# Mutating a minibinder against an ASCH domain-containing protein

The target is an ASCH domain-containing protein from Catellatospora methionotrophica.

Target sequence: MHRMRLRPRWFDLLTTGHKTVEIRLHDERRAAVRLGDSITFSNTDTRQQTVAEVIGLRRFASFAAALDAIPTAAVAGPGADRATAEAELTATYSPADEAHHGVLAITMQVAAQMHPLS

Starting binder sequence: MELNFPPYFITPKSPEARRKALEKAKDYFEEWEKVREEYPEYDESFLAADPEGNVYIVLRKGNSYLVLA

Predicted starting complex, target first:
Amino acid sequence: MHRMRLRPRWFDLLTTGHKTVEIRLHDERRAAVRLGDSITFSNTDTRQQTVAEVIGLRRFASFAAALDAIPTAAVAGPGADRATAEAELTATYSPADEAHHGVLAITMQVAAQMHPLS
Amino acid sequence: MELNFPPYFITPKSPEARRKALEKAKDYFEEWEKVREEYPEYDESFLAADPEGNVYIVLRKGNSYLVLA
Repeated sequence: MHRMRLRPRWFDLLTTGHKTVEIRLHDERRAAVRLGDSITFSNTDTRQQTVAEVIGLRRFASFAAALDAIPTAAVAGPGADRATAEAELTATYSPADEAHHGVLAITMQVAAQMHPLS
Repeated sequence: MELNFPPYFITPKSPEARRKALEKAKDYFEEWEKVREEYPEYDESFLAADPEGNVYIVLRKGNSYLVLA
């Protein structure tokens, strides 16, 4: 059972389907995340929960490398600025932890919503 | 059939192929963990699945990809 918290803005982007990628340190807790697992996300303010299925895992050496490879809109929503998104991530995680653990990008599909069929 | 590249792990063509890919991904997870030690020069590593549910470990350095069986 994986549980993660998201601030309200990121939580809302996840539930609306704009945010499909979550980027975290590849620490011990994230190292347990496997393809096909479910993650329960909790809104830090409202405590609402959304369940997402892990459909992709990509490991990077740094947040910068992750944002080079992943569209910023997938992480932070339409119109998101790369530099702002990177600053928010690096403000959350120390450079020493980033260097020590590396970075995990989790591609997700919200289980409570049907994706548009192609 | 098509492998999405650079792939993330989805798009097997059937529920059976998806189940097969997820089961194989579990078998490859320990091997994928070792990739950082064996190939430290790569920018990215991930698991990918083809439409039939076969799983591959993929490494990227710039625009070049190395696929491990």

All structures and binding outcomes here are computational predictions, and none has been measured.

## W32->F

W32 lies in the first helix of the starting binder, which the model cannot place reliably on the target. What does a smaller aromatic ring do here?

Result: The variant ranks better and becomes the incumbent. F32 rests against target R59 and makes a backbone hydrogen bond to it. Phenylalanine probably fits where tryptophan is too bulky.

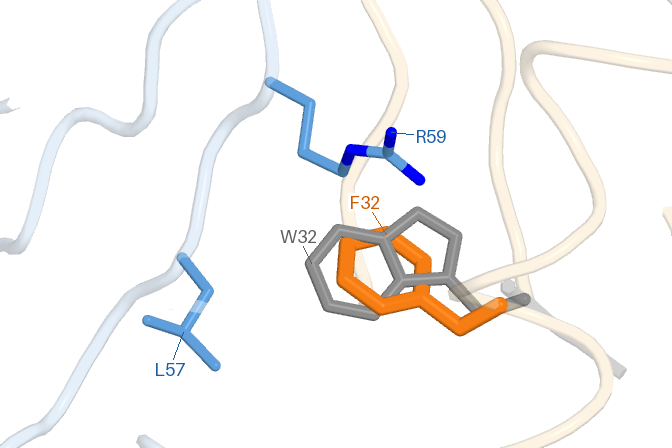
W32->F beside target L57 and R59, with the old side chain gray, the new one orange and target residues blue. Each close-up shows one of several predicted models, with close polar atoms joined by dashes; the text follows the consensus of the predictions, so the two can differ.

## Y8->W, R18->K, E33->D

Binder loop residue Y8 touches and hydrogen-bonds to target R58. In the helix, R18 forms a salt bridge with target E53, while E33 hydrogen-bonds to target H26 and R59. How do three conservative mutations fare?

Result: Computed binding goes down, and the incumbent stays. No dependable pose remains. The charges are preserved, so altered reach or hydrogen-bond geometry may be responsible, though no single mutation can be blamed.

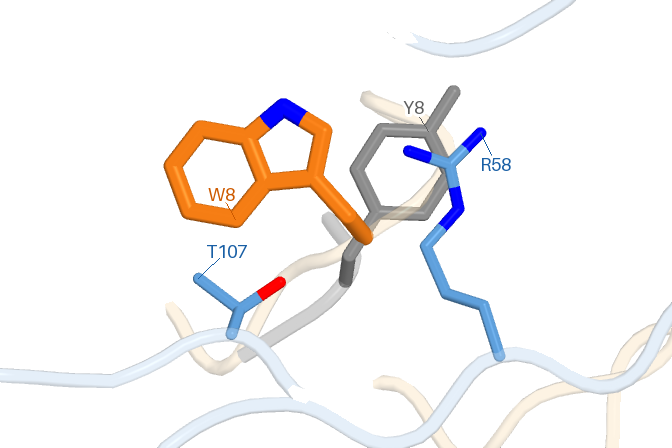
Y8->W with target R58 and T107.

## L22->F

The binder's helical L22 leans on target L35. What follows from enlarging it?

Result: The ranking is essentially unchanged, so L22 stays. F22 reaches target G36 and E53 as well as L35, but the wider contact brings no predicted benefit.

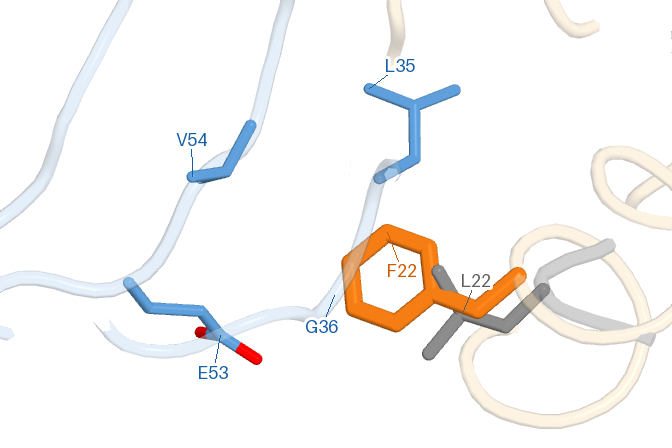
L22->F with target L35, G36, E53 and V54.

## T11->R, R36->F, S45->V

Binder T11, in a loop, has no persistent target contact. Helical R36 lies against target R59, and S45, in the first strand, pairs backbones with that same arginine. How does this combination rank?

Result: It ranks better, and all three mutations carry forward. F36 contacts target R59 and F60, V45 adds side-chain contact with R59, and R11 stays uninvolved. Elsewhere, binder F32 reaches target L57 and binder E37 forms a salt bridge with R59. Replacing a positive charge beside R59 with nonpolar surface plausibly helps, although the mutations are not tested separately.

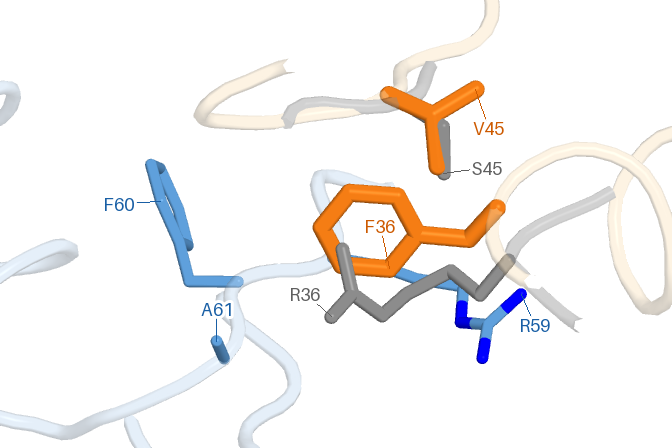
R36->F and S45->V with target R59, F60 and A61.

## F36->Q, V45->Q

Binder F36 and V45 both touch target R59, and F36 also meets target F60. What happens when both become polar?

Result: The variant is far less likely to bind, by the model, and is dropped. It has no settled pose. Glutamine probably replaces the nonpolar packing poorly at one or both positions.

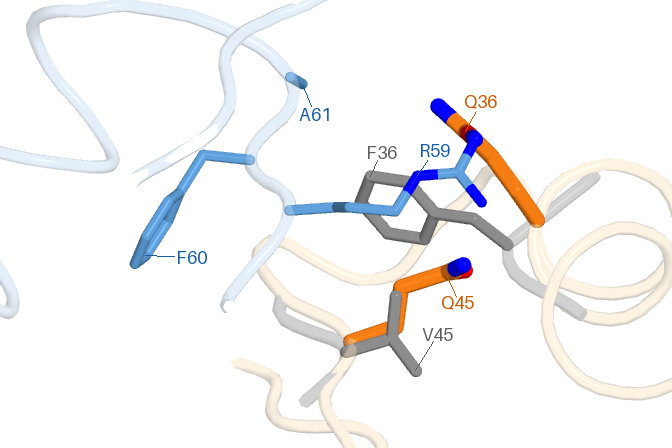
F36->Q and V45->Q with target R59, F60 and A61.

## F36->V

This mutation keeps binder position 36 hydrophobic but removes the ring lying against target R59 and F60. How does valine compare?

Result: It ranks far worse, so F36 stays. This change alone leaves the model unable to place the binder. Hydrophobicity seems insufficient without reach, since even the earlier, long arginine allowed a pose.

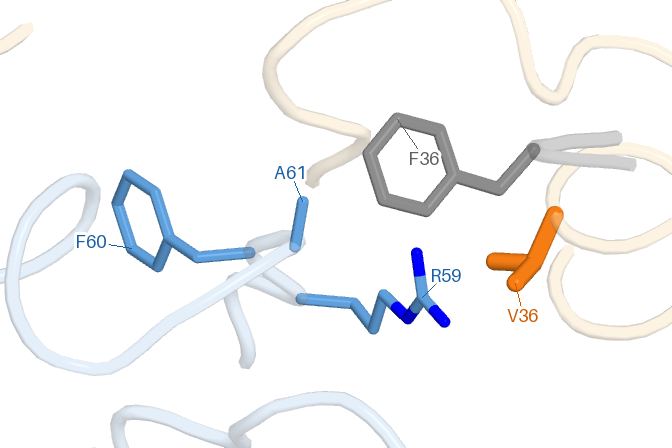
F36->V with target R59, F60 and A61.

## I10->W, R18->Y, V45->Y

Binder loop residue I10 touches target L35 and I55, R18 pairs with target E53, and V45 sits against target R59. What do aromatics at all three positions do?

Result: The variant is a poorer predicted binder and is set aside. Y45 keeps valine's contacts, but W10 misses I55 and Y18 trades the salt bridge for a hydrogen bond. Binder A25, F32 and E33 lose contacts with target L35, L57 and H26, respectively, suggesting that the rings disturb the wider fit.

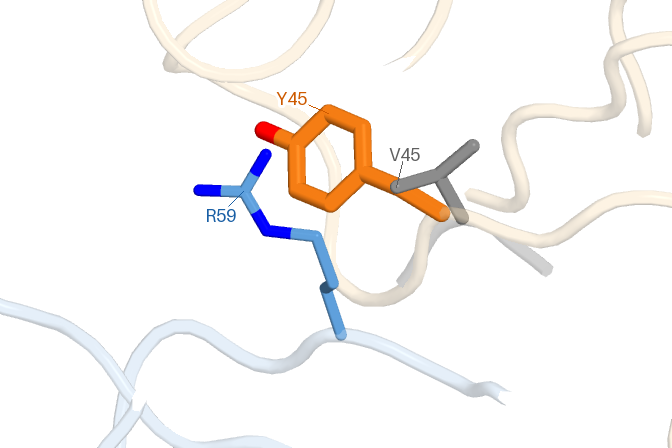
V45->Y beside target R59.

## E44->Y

--------------------------------------------------

§ **HOW TO COMPLETE THIS TASK**
Determine the number of lines in the listing above containing the word "acid"; respond with that figure only.

§ **OUTPUT FOR THIS TASK**
2